In the instant case, the plaintiff alleged that “Defendant Burleson failed to perform ministerial duties specified in policies for concussion prevention and care. This meets the ‘facial plausibility’ pleading standard set out in Iqbal; there is sufficient factual content to allow the court to ‘draw the reasonable inference that the defendant is liable for the misconduct alleged.’ 556 U.S. at 678 (citing Twombly, 550 U.S. at 556, 570). In other words, the plaintiff’s complaint pleads enough facts for the court to make the reasonable inference that Burleson did not follow a set of specific policies for the prevention and treatment of concussions. Accordingly, to the extent that (the plaintiff states) a claim of negligence in failing to follow specific policies, Defendant Burleson is not entitled to official immunity.”
 
Jeffrey Bowen et al. v.
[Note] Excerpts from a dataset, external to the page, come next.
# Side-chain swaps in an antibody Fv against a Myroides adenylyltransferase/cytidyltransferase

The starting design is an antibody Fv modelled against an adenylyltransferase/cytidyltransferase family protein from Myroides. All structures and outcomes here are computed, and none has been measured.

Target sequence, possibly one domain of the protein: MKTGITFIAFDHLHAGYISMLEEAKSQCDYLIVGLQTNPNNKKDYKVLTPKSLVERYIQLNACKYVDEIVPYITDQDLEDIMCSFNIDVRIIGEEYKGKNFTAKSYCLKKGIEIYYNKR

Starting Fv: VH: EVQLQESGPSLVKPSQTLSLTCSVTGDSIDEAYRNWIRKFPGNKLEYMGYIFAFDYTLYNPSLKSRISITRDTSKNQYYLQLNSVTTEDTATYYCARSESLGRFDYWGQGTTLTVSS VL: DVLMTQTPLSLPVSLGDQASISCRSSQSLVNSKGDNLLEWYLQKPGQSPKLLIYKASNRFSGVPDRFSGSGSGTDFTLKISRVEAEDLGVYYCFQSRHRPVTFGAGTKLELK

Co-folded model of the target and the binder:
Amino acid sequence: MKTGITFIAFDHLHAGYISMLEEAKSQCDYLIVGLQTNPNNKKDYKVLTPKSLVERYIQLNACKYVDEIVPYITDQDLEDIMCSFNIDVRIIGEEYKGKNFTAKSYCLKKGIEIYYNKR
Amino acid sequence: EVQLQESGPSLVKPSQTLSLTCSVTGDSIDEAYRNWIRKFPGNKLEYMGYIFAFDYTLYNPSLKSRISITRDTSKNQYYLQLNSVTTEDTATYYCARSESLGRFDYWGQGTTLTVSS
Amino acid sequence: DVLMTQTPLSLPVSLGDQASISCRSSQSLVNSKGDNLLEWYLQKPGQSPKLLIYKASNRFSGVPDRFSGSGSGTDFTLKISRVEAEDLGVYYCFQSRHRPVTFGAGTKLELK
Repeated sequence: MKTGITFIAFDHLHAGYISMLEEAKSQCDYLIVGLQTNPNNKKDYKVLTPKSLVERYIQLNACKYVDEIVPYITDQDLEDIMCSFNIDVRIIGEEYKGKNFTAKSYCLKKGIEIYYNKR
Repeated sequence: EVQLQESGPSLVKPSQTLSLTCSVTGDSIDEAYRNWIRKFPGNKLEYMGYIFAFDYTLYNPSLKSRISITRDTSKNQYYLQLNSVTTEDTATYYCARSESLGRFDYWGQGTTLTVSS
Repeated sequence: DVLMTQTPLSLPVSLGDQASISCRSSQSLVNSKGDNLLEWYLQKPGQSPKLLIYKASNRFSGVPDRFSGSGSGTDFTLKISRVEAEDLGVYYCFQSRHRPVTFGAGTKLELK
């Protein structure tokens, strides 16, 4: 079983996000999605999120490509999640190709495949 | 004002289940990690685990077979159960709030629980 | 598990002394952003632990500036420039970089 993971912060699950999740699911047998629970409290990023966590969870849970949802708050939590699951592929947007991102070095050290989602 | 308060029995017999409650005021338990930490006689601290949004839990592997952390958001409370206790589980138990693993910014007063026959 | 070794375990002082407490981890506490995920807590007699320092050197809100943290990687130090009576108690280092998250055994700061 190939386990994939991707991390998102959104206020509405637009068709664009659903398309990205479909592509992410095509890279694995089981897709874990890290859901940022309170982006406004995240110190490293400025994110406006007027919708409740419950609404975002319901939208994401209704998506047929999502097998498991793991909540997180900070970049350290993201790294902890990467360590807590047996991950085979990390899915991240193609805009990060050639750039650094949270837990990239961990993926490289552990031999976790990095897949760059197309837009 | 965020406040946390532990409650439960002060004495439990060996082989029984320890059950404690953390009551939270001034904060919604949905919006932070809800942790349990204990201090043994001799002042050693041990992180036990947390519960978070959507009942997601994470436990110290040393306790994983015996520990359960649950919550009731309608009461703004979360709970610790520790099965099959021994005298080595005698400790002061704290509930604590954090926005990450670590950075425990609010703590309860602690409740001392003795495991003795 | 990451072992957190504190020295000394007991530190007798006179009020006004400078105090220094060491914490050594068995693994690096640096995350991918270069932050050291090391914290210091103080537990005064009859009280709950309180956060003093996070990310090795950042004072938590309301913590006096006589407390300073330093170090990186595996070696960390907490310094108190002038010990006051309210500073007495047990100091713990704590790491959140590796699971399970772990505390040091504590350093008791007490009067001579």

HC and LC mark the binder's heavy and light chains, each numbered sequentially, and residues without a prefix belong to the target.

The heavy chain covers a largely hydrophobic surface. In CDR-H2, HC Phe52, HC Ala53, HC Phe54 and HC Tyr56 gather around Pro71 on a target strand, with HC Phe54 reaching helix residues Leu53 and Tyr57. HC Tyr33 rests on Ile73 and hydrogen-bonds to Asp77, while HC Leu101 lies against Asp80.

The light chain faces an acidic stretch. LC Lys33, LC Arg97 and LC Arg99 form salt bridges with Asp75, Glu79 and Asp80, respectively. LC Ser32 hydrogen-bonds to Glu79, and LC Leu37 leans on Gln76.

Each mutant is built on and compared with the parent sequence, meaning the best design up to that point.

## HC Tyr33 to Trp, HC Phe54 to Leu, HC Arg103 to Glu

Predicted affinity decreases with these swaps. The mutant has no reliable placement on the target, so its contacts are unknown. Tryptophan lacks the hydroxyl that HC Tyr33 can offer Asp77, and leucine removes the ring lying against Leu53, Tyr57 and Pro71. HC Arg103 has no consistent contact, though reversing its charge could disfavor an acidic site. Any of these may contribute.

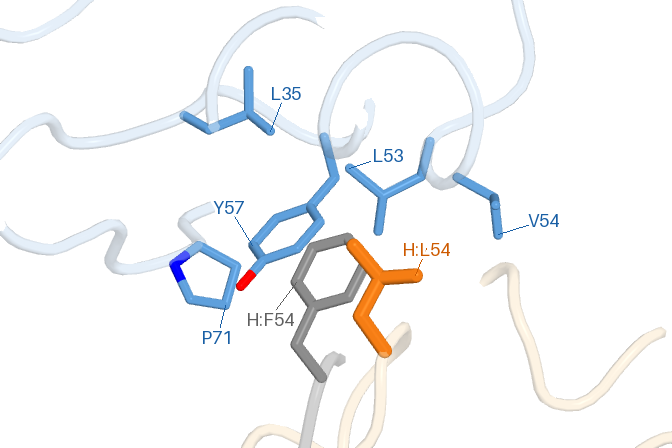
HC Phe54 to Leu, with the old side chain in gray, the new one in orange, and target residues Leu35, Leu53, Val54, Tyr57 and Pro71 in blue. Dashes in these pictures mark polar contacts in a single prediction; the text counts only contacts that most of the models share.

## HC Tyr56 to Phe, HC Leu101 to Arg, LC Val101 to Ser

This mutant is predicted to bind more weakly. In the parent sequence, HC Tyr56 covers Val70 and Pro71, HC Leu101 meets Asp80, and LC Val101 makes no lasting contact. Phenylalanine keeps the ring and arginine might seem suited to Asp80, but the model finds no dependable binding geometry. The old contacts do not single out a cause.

Telfair County School District et al.; S.D. Ga.; CV 618-112; 9/17/19
 
Attorneys of Record: (for plaintiffs) James E. Kurhajian, LEAD ATTORNEY, Dustin W. Hamilton Dozier Law Firm LLC, Savannah, GA USA.
 
(for defendants) Hieu M. Nguyen, Phillip L. Hartley, LEAD ATTORNEYS, Harben, Hartley & Hawkins, LLP, Gainesville, GA USA; David N. Nelson, LEAD ATTORNEY, Chambless, Higdon, Richardson, Katz & Griggs, LLP, Macon, GA USA.